The underlying index has two shortcomings in my opinion (like most value indexes in fact). The first one is to classify all stocks on the same criteria. It means valuation ratios are considered comparable across sectors. Obviously they are not: you can read my monthly dashboard here for more details about this topic. A consequence is to privilege sectors where valuation ratios are naturally cheaper, especially financials. Some other sectors are disadvantaged: those with large intangible assets like technology. To make things simple, companies with large intangible assets are those with a business model based on massive R&D, or a strong branding, or large user databases, or operating in a field where competition is limited by an expensive entry ticket. All these elements are not correctly reflected by valuation ratios.

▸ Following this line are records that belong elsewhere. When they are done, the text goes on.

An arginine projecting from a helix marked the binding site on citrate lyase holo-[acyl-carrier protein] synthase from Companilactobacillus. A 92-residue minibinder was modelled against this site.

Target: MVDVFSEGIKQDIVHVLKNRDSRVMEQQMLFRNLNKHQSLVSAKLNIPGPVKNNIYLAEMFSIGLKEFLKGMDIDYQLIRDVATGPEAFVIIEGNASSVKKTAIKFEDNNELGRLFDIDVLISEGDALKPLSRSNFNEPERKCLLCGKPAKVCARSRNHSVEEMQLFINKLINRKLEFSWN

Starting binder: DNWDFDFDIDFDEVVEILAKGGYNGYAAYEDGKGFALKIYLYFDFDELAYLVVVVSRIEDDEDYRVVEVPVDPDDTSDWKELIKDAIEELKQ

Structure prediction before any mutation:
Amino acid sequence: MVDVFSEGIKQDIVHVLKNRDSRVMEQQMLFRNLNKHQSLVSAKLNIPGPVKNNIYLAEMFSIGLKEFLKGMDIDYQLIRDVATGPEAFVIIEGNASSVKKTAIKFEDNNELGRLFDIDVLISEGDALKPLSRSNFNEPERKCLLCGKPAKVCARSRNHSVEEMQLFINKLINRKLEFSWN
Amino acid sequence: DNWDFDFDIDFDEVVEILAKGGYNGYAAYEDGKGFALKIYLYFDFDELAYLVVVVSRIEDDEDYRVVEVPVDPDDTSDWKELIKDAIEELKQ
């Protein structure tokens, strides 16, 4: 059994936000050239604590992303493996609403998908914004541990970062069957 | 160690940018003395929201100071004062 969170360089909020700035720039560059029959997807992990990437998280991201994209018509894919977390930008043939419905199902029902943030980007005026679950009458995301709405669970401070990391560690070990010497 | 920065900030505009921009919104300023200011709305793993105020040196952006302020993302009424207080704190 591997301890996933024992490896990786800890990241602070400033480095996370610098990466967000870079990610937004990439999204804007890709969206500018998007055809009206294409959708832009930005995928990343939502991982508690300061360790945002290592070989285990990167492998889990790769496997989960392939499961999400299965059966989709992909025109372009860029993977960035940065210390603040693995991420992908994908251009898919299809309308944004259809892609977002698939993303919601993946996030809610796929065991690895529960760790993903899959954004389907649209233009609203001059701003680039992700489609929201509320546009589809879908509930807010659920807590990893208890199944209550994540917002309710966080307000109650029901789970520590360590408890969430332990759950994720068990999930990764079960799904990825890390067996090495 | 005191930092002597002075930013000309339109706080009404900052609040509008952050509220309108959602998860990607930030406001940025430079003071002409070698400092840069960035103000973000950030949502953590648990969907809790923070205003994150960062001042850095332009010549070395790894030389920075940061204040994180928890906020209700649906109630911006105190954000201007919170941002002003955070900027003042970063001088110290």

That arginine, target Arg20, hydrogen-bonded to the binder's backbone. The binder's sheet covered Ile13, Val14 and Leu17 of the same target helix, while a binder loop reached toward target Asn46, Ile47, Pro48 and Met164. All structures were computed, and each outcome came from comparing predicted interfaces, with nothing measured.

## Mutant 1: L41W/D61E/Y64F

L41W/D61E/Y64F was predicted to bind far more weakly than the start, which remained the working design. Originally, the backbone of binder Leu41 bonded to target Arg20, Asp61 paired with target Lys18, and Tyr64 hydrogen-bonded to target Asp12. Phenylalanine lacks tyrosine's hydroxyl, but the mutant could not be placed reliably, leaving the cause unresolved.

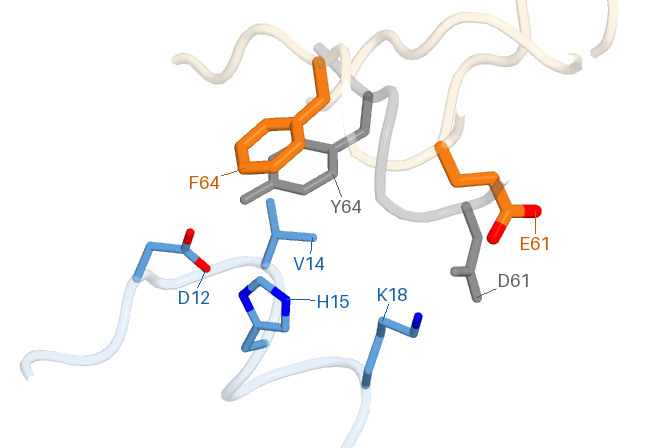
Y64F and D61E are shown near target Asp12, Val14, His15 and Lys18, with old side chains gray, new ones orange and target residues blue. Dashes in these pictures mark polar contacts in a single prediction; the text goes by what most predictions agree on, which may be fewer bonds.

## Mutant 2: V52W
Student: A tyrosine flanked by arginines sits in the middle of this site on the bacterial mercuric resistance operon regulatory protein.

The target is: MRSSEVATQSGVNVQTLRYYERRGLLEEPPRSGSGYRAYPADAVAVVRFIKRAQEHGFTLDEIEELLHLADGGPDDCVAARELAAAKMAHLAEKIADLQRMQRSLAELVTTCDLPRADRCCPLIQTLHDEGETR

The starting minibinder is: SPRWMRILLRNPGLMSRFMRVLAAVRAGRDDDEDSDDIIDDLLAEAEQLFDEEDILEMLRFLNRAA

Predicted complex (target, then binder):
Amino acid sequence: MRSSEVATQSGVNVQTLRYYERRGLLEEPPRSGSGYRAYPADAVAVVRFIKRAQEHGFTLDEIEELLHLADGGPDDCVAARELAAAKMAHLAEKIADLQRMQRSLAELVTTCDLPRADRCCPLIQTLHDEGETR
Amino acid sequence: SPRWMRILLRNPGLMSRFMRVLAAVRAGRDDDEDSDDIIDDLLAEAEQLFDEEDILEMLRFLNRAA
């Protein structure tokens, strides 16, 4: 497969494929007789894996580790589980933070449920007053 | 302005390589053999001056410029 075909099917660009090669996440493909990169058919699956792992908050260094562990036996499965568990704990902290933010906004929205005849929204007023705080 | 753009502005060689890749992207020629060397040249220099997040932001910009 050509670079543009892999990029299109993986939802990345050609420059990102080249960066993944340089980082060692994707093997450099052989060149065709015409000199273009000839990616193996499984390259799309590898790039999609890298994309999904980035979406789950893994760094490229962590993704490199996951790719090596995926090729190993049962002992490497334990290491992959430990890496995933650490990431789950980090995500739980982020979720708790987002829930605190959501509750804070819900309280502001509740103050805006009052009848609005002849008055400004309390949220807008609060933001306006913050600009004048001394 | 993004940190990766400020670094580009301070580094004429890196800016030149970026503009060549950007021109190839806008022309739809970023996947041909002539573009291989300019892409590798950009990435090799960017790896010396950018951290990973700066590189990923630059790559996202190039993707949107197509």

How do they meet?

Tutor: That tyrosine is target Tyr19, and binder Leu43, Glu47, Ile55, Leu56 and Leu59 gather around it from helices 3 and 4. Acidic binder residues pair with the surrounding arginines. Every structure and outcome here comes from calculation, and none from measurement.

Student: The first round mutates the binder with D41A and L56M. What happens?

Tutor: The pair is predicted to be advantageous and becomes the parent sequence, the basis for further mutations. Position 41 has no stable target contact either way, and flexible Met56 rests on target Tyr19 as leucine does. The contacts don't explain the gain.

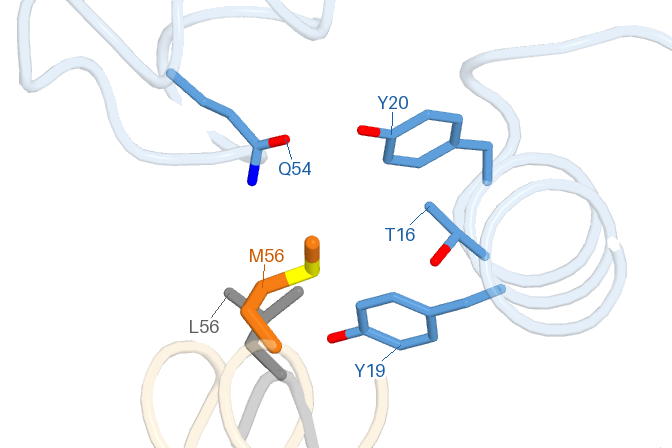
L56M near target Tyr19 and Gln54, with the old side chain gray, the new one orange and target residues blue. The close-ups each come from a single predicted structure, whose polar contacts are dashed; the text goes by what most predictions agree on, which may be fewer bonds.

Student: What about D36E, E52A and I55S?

The second flaw is using the price/book ratio (P/B), which adds some risk in the strategy. Intuitively, a large group of companies with low P/B contains a higher percentage of value traps than a same-size group with low price/earnings, price/sales or price/free cash flow. Statistically, such a group will also have a higher volatility and deeper drawdowns in price. The next table shows the return and risk metrics of the cheapest quarter of the S&P 500 (i.e., 125 stocks) measured in price/book, price/earnings, price/sales and price/free cash flow. The sets are reconstituted annually between 1/1/1999 and 1/1/2022 with elements in equal weight.

Annual.Return

Drawdown

Sharpe ratio

Volatility

Cheapest quarter in P/B

9.95%

-72.36%

0.48

21.05%

Cheapest quarter in P/E

11.25%

-65.09%

0.57

18.91%

Cheapest quarter in P/S

12.62%

-65.66%

0.6

20.46%

Cheapest quarter in P/FCF

12.23%

-63.55%

0.61

19.05%

Data calculated with Portfolio123

This explains my choice of using P/FCF and not P/B in the Dashboard List model.

Takeaway

SLYV implements a value strategy in the S&P 600 SmallCap Index with systematic rules using 3 valuation metrics and 3 growth metrics. It has a large, well-diversified portfolio of 464 holdings. No stock weighs much more than 1% of asset value. The sector breakdown is similar to the parent index S&P 600, except a reduction in technology and healthcare weights. The heaviest sector is financials, with 21.4% of asset value. Valuation ratios and past performance metrics are similar to the parent index S&P 600. SLYV may be useful as a component of a tactical allocation strategy (growth/value rotation for example), but it failed to beat the S&P 600 benchmark in two decades. I think there are two shortcomings in the underlying index: it ranks stocks regardless of their sectors and industries, and using the price/book ratio increase risks. A more efficient value model would compare stocks in comparable sets (sector, industry), like I do in the Dashboard List. My model also prefers price/free cash flow to price/book. Moreover, a simple profitability rule helps filter out some value traps.